• [Exercise data]:
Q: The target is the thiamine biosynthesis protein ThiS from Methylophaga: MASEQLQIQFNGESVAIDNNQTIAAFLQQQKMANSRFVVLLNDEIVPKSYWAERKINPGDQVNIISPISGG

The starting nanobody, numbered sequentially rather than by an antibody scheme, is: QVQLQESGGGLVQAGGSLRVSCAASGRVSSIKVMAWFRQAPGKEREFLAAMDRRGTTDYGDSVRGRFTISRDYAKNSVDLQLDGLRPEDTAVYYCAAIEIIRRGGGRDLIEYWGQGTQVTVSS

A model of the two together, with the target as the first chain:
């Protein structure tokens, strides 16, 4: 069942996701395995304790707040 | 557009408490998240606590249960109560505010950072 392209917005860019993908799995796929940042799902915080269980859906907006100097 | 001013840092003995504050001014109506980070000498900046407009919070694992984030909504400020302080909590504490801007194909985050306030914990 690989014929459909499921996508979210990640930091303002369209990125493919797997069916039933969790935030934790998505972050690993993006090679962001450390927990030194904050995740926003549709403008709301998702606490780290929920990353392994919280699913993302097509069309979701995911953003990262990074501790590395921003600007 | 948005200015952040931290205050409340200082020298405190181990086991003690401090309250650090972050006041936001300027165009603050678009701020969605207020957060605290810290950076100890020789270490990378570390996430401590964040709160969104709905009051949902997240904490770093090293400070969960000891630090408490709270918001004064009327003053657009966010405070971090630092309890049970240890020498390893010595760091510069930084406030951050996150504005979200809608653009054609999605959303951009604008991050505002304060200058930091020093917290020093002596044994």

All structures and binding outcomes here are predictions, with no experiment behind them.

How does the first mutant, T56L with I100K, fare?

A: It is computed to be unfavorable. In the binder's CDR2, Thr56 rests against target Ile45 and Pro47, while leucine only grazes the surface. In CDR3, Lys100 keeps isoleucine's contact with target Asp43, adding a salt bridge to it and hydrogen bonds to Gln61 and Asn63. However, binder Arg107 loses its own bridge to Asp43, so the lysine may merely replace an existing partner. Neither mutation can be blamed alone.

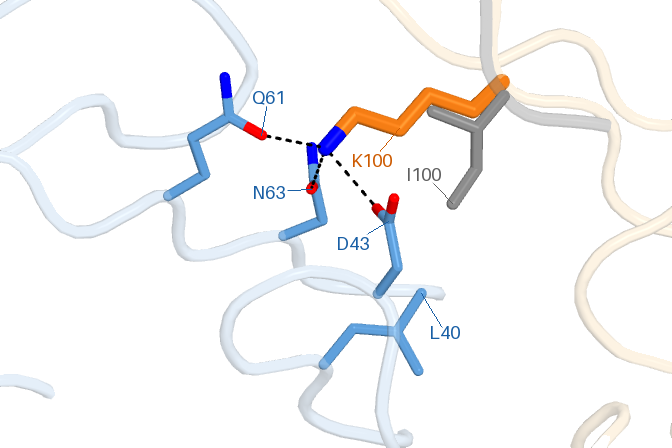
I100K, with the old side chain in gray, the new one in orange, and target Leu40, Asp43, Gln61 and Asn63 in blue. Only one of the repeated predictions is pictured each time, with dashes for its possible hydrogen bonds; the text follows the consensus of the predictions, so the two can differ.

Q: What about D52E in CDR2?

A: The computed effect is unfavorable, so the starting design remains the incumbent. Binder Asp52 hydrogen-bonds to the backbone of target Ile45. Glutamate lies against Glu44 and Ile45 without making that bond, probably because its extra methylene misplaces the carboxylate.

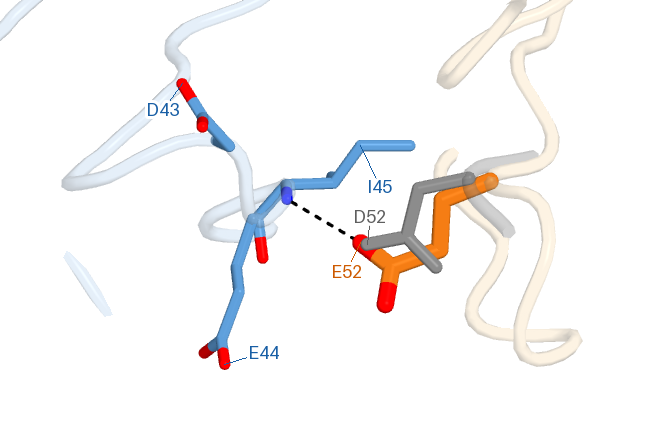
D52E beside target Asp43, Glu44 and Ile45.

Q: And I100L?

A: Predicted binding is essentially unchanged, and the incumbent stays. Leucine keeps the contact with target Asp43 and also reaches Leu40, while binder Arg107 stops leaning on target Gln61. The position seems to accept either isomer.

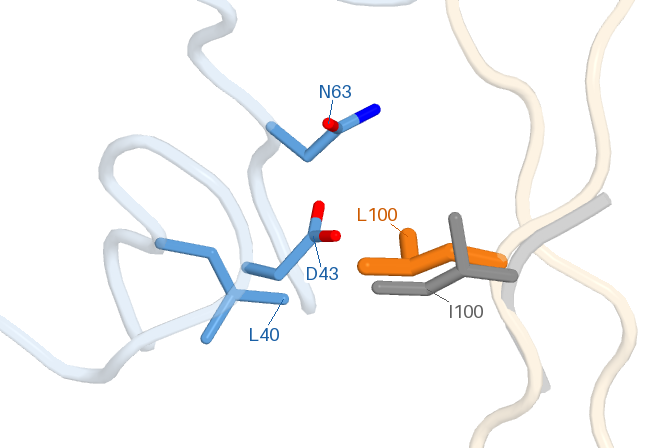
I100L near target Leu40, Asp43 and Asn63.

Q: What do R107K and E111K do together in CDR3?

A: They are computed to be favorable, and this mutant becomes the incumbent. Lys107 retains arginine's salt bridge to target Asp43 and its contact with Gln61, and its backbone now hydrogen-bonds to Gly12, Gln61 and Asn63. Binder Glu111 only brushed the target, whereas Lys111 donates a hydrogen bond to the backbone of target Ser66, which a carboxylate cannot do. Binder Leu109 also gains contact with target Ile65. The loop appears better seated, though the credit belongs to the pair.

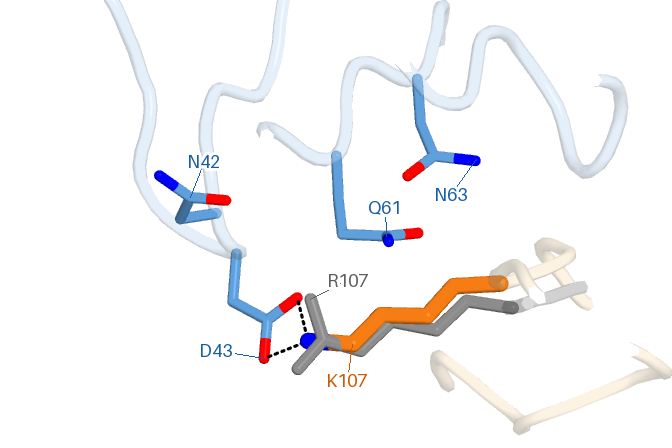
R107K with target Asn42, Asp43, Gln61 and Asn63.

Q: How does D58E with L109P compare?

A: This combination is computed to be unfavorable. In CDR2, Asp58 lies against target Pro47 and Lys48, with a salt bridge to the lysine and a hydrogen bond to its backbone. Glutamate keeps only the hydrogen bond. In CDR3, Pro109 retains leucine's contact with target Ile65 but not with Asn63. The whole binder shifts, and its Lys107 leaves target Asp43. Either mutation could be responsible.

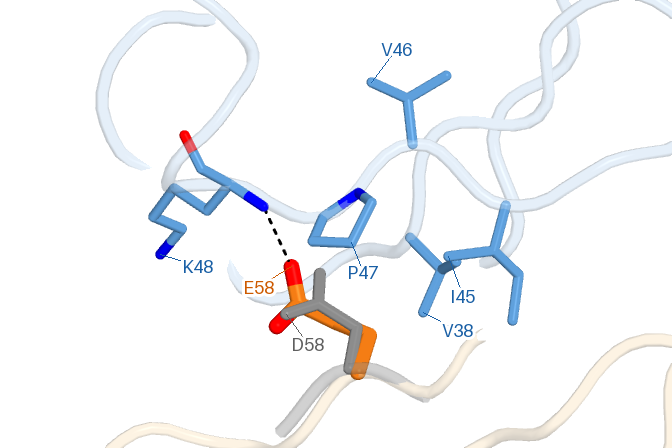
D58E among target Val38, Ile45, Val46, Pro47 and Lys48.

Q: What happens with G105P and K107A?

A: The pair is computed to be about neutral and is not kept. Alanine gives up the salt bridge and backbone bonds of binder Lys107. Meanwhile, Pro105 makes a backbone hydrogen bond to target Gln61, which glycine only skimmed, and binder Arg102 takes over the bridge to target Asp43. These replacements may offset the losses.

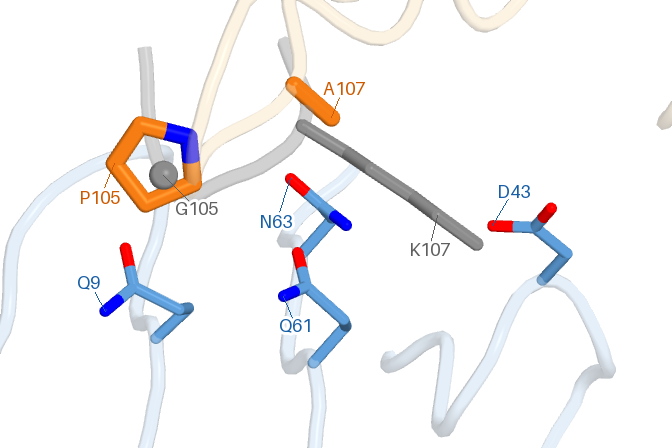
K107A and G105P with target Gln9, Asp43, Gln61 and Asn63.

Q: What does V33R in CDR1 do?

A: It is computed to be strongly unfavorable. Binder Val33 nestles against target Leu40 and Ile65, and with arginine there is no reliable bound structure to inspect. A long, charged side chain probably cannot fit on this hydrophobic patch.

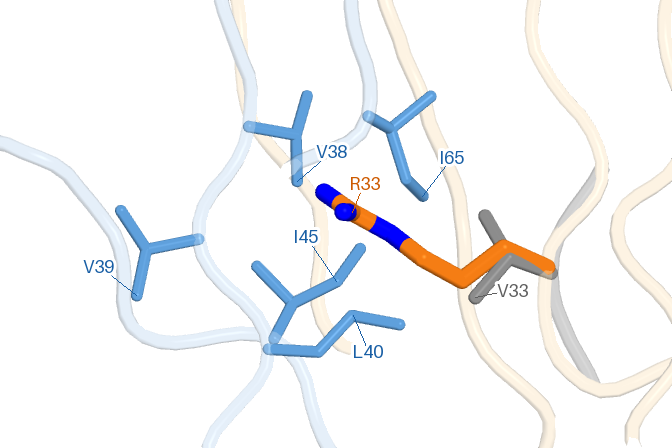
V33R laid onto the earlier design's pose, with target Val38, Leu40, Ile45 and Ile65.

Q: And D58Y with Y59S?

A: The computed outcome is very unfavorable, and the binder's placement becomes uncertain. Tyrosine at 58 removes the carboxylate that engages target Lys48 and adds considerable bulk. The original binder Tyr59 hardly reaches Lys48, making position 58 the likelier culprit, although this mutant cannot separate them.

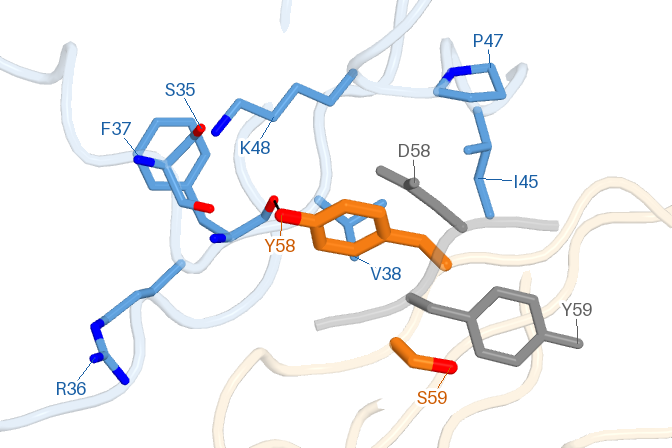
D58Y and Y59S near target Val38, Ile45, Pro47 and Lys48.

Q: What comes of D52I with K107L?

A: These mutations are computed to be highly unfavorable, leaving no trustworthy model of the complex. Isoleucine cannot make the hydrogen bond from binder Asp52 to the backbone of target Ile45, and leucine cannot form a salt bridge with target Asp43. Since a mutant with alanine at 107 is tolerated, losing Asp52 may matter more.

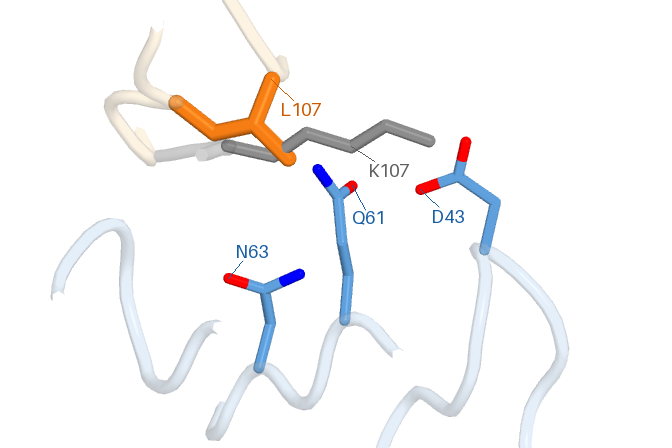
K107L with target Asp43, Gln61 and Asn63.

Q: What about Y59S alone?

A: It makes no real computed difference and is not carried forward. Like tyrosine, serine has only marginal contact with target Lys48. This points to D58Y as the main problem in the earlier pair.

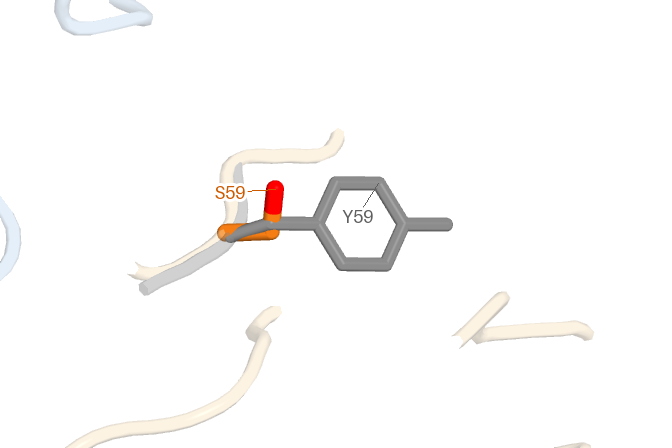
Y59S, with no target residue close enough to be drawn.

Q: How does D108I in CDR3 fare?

• [Exercise description]: Starting with the line that holds "Q: What does V33R in CDR1 do?", repeat exactly every line through the end of the material above, both ends included, without the pictures.

• [Result of the task]:
Q: What does V33R in CDR1 do?

A: It is computed to be strongly unfavorable. Binder Val33 nestles against target Leu40 and Ile65, and with arginine there is no reliable bound structure to inspect. A long, charged side chain probably cannot fit on this hydrophobic patch.

V33R laid onto the earlier design's pose, with target Val38, Leu40, Ile45 and Ile65.

Q: And D58Y with Y59S?

A: The computed outcome is very unfavorable, and the binder's placement becomes uncertain. Tyrosine at 58 removes the carboxylate that engages target Lys48 and adds considerable bulk. The original binder Tyr59 hardly reaches Lys48, making position 58 the likelier culprit, although this mutant cannot separate them.

D58Y and Y59S near target Val38, Ile45, Pro47 and Lys48.

Q: What comes of D52I with K107L?

A: These mutations are computed to be highly unfavorable, leaving no trustworthy model of the complex. Isoleucine cannot make the hydrogen bond from binder Asp52 to the backbone of target Ile45, and leucine cannot form a salt bridge with target Asp43. Since a mutant with alanine at 107 is tolerated, losing Asp52 may matter more.

K107L with target Asp43, Gln61 and Asn63.

Q: What about Y59S alone?

A: It makes no real computed difference and is not carried forward. Like tyrosine, serine has only marginal contact with target Lys48. This points to D58Y as the main problem in the earlier pair.

Y59S, with no target residue close enough to be drawn.

Q: How does D108I in CDR3 fare?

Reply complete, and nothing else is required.